S and T, then
I met S in 2005. By that point, I was already friends with T–S was her boyfriend. He was a freshman and I was a sophomore. I’d already known S and T finished undergrad and moved to Seattle. S got a masters of public finance. He works for a startup. T is getting a Ph.D. in statistics and is at the top of her class. I think they’re both pretty awesome
S & T, now
One of the things about S is that he and I have very little in common. Our lives diverged completely since 2009. In three years, he’s found a life for himself in Seattle, got a full time job, and is married. He and S, who’ve been a unit for a long time, only began (from my experience) to define themselves as adult individuals in 2008. They’ve been doing it solidly since then.
A and me, then
One of my fondest memories of S is from 2008. T was spending a semester in London, which forced them apart. He was going to visit her for spring break. A week or so before he left, we were sitting around in the living room. S looked down and ran his hands through his hair, making it stick up as he is wont to do. He looked up and said “I think I should ask her to marry me. I should just do it.”
He didn’t ask her until the next year, but that was sort of a defining point in my knowing him: He was the kind of person who would get married. Not in a “we should get married” kind of way, but in a surprise proposal diamond ring popping the question kind of way.
A few weeks ago, when I was out west, S and I spent some time together. T was out of town, much to my own sadness. We wandered around Wallingford and the U District (I think) with W, had Korean dinner, and wandered back to the apartment he and T share with each other and no one else.
After W and I were on the bus headed back to Capitol Hill, he said “It’s nice you can still talk to each other.”
The fact is, S and I are completely different. In fact, all of my close friends from then–A, B, G, S, and T–are different from me.
me, now. Philadelphia Folk Festival, 2012.
As we were talking down the Burke-Gilman, I took off my shoes because they were uncomfortable. I suggested–mostly jokingly–that S and T start going dumpster diving. He scoffed at the idea. He commented on how lucky he is because he was able to go to Japan on his honeymoon.
He had a honeymoon.
The thing is, we aren’t really all that different. There are lots of surface differences, but I was always sort of the weirdo of the group. We have many similar values–some he is more extreme in and some I am more extreme in–and very different ways of expressing things. This is because S and I helped build each other.

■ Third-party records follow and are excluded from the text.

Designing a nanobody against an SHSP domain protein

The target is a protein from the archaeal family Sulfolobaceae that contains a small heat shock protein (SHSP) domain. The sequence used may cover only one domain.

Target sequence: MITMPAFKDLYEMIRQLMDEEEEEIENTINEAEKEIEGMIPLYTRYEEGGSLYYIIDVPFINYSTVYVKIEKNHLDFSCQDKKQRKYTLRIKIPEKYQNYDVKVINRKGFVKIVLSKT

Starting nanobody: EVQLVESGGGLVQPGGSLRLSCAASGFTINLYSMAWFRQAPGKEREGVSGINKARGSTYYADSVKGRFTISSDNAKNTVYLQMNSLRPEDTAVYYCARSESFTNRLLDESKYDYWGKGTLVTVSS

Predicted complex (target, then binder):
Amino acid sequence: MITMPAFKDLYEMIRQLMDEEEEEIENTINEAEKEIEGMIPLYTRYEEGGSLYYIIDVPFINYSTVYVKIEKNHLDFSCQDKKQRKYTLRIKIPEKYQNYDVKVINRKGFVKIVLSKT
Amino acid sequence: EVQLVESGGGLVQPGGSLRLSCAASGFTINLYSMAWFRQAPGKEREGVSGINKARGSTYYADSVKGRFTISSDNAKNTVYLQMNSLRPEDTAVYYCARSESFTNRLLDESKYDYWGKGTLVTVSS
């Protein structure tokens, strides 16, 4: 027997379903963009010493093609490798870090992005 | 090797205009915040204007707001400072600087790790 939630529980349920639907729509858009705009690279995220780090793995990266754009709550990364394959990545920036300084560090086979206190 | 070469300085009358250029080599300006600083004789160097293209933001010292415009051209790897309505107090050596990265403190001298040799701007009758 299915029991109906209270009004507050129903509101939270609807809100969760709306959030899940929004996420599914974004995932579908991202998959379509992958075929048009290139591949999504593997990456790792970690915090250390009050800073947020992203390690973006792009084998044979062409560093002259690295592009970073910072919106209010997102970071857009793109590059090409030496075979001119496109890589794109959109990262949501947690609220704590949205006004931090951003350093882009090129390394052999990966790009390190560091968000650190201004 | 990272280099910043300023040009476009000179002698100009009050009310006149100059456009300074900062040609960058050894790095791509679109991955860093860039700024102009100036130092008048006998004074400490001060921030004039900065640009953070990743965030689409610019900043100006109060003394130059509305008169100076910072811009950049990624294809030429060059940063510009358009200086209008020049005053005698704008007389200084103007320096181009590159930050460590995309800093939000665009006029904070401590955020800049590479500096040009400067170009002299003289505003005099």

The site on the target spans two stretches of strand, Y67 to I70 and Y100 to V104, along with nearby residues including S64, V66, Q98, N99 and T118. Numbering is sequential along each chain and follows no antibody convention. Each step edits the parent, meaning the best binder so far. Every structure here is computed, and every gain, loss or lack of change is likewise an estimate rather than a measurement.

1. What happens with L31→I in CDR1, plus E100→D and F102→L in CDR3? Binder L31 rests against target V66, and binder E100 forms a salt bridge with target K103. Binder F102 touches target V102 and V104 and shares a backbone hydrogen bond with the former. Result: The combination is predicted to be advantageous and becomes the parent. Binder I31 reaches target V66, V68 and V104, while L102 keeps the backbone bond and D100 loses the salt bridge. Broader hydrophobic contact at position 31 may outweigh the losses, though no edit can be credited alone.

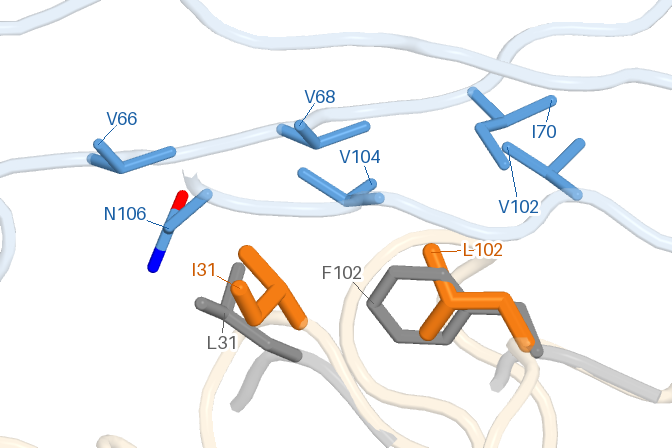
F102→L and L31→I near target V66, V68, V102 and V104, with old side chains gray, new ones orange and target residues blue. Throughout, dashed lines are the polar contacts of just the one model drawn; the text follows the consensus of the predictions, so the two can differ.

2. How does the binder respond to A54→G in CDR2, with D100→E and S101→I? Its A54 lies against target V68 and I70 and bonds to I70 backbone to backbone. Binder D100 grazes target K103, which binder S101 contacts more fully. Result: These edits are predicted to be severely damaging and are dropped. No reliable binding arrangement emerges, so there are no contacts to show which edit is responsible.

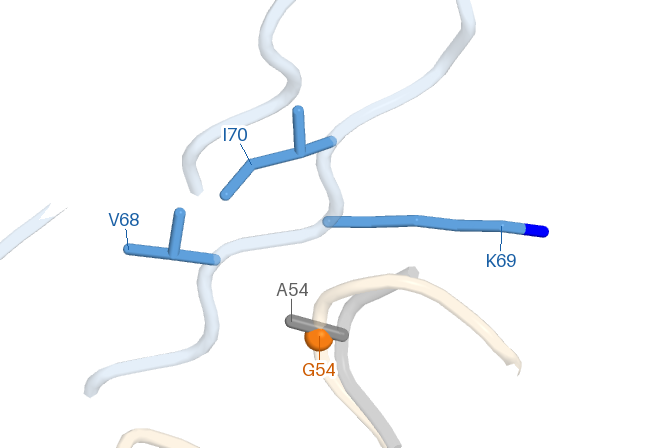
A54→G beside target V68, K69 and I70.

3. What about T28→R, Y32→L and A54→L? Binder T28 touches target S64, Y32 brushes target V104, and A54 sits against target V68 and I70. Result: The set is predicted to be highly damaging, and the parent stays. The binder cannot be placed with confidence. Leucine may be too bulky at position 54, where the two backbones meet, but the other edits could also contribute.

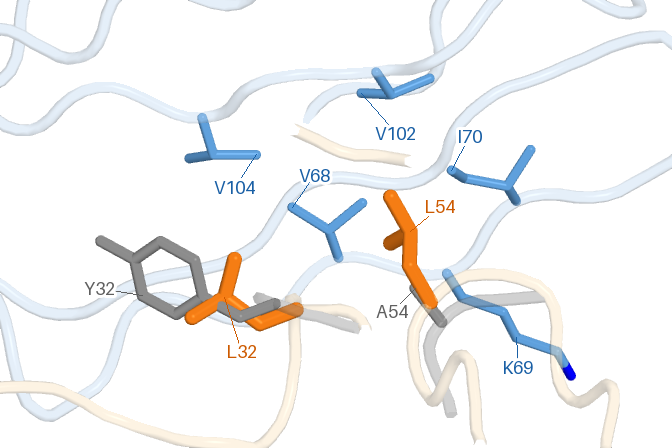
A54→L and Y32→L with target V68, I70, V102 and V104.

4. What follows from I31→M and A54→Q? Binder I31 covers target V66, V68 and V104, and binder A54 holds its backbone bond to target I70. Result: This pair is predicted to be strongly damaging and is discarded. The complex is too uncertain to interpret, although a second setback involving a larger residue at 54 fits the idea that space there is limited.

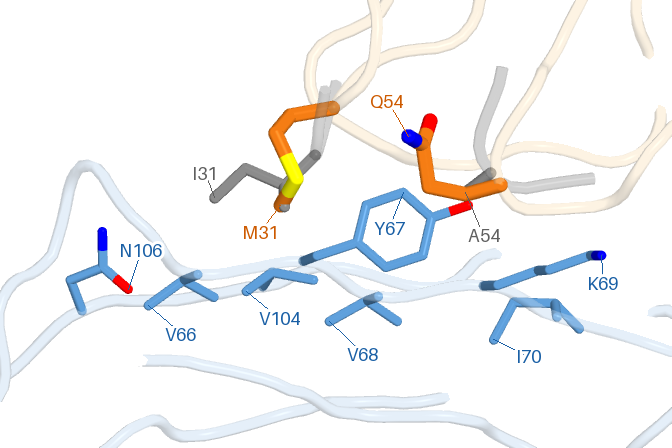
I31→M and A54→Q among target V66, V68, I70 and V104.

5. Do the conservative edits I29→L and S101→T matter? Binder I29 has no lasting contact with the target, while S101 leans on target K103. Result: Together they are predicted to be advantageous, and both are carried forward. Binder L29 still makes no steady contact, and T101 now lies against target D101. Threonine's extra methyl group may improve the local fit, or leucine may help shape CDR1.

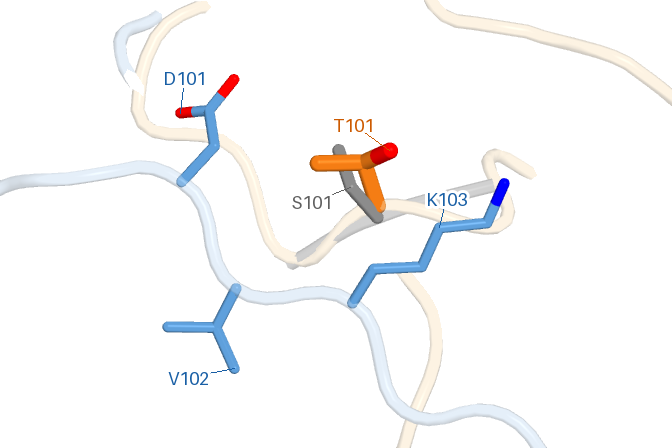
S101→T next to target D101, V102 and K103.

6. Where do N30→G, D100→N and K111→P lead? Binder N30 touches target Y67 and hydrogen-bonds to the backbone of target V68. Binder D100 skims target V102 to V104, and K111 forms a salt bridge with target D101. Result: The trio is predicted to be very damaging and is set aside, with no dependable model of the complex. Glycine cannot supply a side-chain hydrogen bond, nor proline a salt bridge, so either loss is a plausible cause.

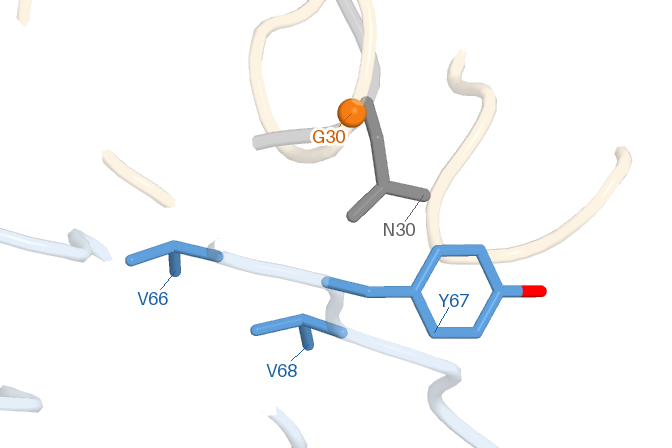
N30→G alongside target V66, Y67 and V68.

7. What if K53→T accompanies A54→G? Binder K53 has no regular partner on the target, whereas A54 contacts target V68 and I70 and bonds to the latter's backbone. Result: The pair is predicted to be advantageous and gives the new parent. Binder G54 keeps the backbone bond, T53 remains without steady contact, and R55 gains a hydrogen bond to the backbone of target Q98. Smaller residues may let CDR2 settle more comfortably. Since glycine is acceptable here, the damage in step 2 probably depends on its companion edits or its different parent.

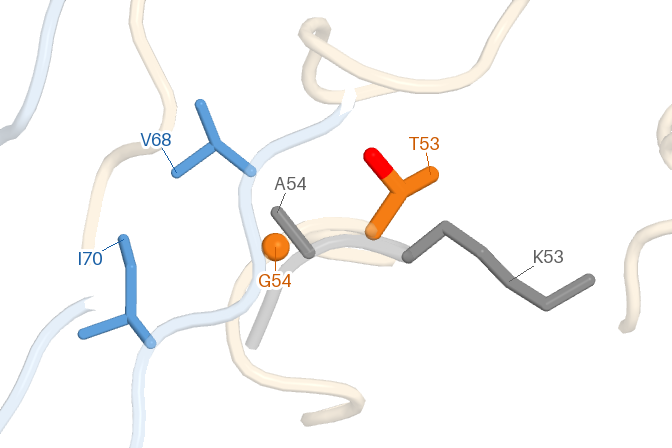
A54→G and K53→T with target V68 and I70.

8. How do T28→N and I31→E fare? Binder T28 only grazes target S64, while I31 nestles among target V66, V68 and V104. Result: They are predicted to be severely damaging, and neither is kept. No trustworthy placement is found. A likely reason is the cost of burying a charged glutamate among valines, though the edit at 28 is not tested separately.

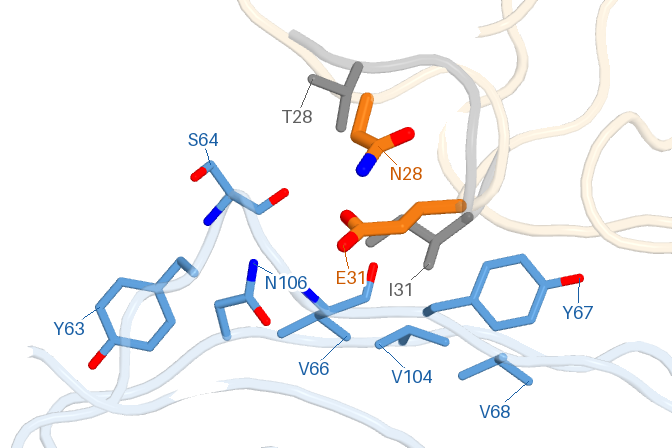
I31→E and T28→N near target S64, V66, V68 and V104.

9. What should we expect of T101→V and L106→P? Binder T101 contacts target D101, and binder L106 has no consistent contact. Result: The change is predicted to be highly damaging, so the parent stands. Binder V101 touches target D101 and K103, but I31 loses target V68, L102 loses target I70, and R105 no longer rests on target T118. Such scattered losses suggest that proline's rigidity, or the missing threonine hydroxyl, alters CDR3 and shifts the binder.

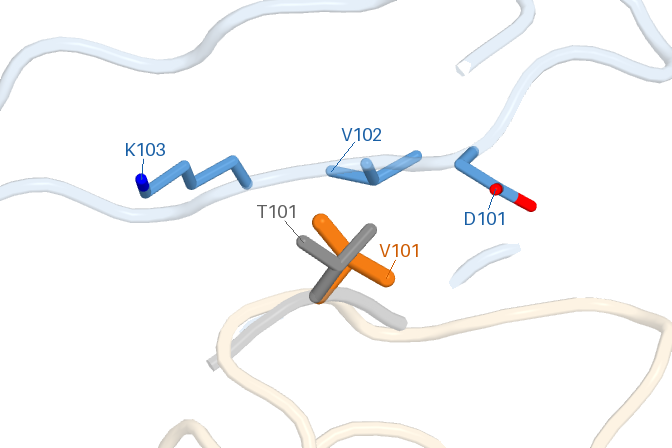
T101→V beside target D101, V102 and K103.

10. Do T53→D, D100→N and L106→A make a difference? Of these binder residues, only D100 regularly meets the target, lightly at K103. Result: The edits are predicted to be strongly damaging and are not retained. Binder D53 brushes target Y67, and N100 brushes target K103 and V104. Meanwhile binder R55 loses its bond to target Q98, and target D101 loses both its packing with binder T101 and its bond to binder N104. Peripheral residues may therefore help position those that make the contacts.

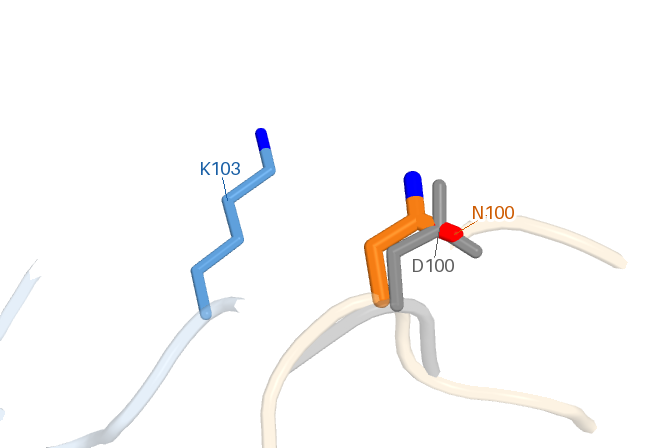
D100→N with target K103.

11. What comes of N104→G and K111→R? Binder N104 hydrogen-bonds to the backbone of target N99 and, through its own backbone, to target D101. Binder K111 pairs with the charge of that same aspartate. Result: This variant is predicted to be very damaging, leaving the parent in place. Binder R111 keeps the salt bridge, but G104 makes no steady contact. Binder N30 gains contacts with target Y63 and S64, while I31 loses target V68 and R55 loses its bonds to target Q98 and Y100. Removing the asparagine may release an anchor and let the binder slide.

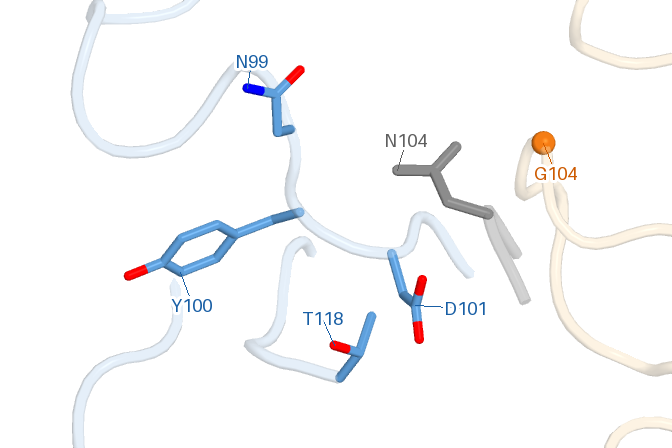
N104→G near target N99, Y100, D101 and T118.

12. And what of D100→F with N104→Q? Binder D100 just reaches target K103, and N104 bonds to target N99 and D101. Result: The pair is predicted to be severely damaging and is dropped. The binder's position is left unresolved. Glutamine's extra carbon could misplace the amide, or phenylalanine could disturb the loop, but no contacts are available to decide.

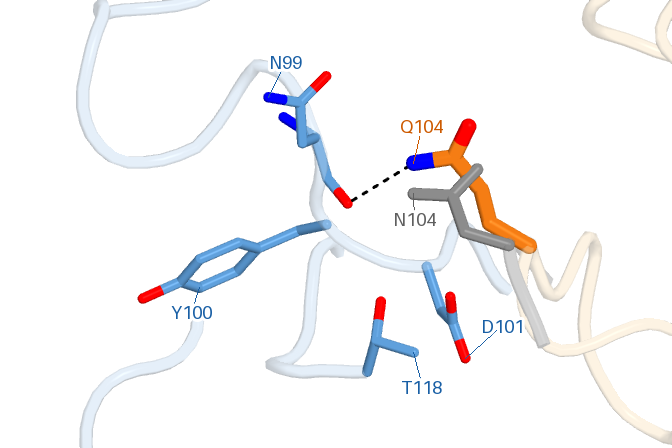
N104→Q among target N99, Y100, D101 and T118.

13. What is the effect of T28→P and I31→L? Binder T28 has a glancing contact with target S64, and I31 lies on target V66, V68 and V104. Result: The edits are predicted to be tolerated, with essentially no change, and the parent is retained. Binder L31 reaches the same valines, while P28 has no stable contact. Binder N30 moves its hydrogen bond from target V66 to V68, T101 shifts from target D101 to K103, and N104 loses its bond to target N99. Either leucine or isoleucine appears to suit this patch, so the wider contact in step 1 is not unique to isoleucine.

G, then. I took this picture of him in 2005.
We all helped build each other. KK, another friend of mine from then, and I appear to have even less in common. She is married, pregnant, has a mortgage, is getting a Ph.D. in bioinformatics, and is Catholic. We still have a shockingly similar set of values and can still talk.

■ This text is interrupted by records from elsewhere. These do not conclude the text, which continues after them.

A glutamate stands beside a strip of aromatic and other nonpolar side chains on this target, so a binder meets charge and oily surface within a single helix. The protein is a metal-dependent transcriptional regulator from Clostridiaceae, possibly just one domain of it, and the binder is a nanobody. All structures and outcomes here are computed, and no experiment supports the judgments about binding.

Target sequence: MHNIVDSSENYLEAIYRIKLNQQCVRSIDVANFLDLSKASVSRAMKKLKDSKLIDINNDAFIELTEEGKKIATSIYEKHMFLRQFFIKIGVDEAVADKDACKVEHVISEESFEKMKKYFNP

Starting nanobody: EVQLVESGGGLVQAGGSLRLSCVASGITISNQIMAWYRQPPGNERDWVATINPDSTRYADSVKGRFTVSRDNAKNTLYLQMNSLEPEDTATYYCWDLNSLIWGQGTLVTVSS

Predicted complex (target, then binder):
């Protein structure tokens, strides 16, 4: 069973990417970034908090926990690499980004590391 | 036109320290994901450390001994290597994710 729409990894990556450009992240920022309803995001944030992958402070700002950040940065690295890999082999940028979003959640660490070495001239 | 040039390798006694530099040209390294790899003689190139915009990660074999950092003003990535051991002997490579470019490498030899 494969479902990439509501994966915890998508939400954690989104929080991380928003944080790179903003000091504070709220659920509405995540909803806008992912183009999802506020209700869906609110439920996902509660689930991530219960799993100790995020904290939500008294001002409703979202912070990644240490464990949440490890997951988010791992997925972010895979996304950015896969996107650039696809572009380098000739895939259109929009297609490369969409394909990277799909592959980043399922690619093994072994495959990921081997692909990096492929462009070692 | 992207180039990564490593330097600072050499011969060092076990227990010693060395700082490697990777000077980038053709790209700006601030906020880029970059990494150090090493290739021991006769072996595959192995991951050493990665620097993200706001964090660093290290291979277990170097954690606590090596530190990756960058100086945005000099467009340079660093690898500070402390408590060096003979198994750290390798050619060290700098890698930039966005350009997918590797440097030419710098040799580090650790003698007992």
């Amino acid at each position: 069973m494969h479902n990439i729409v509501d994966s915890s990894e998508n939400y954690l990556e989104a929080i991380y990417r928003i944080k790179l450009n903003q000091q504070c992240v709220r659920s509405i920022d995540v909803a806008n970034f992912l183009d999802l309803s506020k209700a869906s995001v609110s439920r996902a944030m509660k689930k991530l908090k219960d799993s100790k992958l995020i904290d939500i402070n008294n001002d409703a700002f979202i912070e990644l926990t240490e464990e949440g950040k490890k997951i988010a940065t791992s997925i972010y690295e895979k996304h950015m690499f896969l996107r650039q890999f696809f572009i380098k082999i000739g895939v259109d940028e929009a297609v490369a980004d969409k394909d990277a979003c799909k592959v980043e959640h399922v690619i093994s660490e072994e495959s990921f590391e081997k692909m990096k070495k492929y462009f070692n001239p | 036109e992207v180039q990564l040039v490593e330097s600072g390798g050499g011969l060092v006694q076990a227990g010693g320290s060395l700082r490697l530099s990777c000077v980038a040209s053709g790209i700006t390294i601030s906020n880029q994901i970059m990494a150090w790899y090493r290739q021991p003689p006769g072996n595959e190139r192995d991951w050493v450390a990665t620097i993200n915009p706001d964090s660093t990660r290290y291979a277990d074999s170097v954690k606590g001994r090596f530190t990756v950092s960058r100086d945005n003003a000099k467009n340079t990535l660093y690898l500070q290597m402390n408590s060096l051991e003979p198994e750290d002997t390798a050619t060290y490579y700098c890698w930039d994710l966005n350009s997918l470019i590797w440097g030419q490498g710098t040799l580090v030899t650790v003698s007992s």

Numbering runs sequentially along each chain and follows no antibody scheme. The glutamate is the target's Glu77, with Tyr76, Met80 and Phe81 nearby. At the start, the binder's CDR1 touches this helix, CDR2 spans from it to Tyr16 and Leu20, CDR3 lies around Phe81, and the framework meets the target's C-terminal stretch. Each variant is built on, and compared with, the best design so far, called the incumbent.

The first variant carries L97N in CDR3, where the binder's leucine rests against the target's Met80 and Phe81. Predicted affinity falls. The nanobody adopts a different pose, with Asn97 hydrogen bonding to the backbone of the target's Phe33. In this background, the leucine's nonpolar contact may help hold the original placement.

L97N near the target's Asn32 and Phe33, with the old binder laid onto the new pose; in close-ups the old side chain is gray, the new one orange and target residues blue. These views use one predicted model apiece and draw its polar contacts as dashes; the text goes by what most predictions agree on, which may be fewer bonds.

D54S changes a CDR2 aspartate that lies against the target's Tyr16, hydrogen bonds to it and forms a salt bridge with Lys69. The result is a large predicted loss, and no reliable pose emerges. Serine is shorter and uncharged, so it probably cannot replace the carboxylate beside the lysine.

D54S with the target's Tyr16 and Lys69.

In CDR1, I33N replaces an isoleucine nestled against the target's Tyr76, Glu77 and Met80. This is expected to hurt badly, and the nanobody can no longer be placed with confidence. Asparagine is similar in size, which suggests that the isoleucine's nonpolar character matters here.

Life is about building things. Relationships are about building things together, and the relationship itself is something you build. When these relationships are during your formative years, you’re not just creating the space between the people: you are, in a very inescapable way, creating each other.

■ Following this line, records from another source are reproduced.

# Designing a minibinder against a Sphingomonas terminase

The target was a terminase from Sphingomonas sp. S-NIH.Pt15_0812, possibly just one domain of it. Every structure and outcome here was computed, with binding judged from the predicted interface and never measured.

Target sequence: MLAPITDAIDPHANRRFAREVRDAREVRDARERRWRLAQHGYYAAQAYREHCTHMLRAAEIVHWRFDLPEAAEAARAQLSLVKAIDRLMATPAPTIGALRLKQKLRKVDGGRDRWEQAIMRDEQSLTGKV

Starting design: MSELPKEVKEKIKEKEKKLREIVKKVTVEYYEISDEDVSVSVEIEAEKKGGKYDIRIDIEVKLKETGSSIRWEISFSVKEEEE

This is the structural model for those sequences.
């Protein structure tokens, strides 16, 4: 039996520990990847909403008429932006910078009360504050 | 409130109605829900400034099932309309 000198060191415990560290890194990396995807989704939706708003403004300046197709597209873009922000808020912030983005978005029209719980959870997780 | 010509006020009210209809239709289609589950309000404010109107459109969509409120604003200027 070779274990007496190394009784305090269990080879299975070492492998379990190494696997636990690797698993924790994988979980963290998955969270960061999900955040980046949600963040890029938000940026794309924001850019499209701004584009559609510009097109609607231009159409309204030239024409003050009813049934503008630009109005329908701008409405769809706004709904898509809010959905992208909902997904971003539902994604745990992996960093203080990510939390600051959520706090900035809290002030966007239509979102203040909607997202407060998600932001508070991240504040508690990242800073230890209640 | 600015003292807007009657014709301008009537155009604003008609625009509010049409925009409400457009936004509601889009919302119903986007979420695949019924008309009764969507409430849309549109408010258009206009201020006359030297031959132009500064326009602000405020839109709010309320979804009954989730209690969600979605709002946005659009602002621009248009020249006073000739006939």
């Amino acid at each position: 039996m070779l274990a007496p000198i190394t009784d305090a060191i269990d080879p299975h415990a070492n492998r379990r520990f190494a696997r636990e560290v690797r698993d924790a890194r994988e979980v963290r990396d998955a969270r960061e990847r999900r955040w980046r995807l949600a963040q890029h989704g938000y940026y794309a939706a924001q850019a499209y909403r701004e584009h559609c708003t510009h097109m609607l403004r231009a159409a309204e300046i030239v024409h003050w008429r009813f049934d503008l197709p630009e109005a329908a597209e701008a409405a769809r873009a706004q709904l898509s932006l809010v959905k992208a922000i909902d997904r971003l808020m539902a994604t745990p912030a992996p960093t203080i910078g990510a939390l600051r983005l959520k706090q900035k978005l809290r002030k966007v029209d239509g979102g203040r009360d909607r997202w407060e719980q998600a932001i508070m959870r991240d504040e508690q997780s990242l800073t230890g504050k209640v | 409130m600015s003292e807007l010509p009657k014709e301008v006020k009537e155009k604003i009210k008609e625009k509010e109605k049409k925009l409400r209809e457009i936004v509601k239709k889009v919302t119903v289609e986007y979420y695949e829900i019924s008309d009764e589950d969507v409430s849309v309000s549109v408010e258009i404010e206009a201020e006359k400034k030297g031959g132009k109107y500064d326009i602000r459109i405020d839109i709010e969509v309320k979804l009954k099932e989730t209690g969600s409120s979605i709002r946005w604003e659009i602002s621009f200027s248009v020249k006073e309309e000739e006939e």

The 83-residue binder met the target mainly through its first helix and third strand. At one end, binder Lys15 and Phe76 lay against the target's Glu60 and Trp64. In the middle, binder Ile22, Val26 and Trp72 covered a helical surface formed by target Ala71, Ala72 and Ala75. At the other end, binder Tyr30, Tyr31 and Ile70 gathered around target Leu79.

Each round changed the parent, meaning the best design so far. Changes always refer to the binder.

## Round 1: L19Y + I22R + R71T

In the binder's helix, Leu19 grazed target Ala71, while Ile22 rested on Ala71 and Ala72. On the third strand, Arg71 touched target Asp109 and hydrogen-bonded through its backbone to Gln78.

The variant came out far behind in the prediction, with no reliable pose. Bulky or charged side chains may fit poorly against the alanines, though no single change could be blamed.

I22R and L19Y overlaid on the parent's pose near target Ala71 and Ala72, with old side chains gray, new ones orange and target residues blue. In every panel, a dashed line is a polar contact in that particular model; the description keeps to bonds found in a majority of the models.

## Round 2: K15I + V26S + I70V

G, now. Holding a chuppa at a wedding.
I don’t think I was really a person until I met G. He helped build me by calling me a jerk when someone needed to. A was there for me during several crises. T reminded me that other people matter to me. B taught me about making decisions. S showed me what it means to love another person.
Of course we had other experiences. The structures of our relationships are grand, but the pieces that make them up are the nights sitting around watching the X-Files and all those movies, the days cooking whole meals, midnight rides to the one Dunkin Donuts in Pgh, mornings waiting in line waiting for a seat so we could eat pancakes.
So much of who I am was built by these people, through our shared experiences, that I don’t worry about what will happen with us knowing each other. I don’t worry that I won’t be able to talk to them, not just talk, but understand, communicate, and have new experiences together. They built me and I built them.
*B doesn’t take pictures of himself. None of these photos belong to me, so they are exempt from the CC-BY-SA license.